Priocharax pygmaeus
- Conservation status: Least Concern (IUCN 3.1)

Scientific classification
- Kingdom: Animalia
- Phylum: Chordata
- Class: Actinopterygii
- Order: Characiformes
- Family: Acestrorhamphidae
- Genus: Priocharax
- Species: P. pygmaeus
- Binomial name: Priocharax pygmaeus S. H. Weitzman & Vari, 1987

= Priocharax pygmaeus =

- Authority: S. H. Weitzman & Vari, 1987
- Conservation status: LC

Species of fish

Priocharax pygmaeus is a minute species of freshwater ray-finned fish belonging to the family Acestrorhamphidae, the American characins.
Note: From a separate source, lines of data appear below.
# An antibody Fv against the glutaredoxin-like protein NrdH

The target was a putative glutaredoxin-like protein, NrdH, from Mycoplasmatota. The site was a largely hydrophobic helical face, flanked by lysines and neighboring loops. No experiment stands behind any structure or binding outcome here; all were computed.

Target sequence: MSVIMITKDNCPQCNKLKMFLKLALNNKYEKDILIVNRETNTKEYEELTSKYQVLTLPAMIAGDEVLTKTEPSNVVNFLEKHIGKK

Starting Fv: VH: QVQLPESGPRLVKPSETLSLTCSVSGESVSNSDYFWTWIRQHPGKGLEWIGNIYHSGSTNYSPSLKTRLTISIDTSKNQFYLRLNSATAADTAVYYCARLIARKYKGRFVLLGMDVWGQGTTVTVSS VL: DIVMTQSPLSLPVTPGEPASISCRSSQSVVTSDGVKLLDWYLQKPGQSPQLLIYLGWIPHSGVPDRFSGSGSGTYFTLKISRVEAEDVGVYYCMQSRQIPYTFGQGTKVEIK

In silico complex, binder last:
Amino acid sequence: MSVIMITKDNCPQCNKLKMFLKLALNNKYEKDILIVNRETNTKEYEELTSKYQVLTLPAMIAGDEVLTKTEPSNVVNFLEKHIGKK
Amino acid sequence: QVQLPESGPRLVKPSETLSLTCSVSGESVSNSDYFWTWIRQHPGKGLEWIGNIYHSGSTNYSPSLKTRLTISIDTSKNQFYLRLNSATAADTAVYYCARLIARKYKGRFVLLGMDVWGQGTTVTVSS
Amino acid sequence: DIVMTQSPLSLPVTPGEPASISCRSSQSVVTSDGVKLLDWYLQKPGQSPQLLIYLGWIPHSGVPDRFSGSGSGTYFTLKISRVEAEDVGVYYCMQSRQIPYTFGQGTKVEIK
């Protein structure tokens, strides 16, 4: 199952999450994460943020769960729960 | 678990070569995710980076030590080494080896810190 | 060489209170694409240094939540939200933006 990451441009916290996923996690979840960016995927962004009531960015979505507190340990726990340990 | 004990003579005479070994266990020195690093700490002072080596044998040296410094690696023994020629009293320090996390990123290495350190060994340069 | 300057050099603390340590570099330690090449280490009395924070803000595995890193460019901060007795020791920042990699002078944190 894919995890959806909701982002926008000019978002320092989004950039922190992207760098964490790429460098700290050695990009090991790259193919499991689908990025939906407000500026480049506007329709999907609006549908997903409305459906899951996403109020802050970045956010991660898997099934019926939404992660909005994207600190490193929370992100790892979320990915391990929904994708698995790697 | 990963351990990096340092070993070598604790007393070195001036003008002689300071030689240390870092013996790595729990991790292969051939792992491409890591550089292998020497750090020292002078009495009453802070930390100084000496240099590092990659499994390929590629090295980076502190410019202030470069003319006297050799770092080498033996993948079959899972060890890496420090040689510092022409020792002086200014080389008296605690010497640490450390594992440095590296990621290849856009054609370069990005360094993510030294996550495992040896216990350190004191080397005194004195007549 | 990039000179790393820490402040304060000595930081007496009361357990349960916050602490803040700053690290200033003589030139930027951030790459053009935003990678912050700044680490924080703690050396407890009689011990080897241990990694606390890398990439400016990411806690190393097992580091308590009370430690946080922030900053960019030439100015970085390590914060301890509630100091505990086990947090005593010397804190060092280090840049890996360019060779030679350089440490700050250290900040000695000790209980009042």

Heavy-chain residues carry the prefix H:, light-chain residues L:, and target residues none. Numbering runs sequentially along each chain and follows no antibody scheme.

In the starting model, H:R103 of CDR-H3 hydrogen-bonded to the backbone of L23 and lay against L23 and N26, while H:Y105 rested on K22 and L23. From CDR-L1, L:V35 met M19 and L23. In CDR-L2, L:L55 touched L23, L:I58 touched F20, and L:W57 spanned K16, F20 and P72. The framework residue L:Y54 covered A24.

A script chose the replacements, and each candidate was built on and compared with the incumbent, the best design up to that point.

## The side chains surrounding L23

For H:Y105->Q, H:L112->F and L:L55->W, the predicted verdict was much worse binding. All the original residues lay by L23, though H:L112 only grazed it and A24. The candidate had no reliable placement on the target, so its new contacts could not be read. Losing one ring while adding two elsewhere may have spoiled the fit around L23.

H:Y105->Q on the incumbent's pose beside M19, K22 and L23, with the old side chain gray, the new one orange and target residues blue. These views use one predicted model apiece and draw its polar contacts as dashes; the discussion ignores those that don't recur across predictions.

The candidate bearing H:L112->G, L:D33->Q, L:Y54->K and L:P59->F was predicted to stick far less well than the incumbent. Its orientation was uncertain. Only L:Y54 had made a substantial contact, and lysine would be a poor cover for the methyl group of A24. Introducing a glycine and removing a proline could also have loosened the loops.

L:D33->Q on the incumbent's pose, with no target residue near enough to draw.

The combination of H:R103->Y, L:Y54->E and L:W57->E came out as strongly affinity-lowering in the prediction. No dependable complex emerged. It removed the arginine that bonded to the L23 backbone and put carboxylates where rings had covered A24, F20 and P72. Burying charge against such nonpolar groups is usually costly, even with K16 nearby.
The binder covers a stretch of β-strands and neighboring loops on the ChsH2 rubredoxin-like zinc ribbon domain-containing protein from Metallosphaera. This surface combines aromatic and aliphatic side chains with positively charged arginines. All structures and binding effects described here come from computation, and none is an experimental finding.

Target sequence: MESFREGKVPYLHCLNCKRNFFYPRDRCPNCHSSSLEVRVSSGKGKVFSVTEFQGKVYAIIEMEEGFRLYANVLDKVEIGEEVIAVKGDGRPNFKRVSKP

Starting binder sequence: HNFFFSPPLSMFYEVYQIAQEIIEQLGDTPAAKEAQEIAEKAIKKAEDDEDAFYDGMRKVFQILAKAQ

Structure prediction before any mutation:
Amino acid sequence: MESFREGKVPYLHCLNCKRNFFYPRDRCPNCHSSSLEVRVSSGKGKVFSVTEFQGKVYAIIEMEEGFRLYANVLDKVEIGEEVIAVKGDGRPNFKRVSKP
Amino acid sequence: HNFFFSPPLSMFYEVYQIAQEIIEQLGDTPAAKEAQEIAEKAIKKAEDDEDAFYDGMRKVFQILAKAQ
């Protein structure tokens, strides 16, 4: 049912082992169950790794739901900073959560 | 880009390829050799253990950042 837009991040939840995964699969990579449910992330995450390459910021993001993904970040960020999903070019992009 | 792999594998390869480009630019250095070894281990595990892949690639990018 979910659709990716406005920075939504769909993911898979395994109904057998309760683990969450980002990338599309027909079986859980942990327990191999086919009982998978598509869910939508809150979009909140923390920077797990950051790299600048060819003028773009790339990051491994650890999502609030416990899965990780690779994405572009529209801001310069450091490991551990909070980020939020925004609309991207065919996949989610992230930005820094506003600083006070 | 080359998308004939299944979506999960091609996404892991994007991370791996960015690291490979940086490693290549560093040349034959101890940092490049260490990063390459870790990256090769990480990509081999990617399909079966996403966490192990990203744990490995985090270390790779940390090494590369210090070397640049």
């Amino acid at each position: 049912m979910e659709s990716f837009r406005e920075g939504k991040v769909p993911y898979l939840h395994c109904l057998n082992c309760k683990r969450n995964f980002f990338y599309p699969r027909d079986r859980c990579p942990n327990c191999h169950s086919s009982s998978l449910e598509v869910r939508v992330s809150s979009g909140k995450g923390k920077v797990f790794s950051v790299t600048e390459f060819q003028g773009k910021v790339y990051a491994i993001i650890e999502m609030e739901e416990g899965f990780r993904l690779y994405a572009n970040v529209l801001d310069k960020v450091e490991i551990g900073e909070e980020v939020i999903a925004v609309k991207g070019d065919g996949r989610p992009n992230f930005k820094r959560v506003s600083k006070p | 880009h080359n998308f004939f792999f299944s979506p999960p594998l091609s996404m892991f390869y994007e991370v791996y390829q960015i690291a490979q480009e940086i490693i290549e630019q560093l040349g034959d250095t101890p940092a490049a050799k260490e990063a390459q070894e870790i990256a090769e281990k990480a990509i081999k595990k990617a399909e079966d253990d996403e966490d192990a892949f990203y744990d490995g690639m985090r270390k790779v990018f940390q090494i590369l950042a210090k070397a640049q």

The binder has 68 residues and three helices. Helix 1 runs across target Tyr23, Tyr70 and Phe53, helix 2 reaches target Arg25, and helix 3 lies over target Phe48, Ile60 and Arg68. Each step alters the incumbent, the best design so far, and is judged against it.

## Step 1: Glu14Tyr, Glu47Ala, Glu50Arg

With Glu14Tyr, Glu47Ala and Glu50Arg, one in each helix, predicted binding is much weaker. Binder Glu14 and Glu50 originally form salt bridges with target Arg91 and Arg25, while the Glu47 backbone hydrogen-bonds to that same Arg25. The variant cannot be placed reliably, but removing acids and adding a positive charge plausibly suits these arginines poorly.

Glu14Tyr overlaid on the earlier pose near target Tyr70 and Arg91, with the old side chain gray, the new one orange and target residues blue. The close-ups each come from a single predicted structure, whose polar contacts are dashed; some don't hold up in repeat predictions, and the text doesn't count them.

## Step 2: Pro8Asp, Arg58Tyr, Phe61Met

This fish is found in the Upper Amazon River basin in Colombia. It has also been recorded from the Río Ucayali basin in Peru. The species, which has a skeleton of cartilage, is almost completely transparent.

==Size==
This species reaches a length of 1.7 cm.

==Etymology==
The fish's name is Latin for "dwarfish".

==Biology==
Priocharax pygmaeus inhabits rainforest streams that are shaded or partially shaded. The bottom of the streams are clay with a lot of leaf litter, and submerged plants are not present.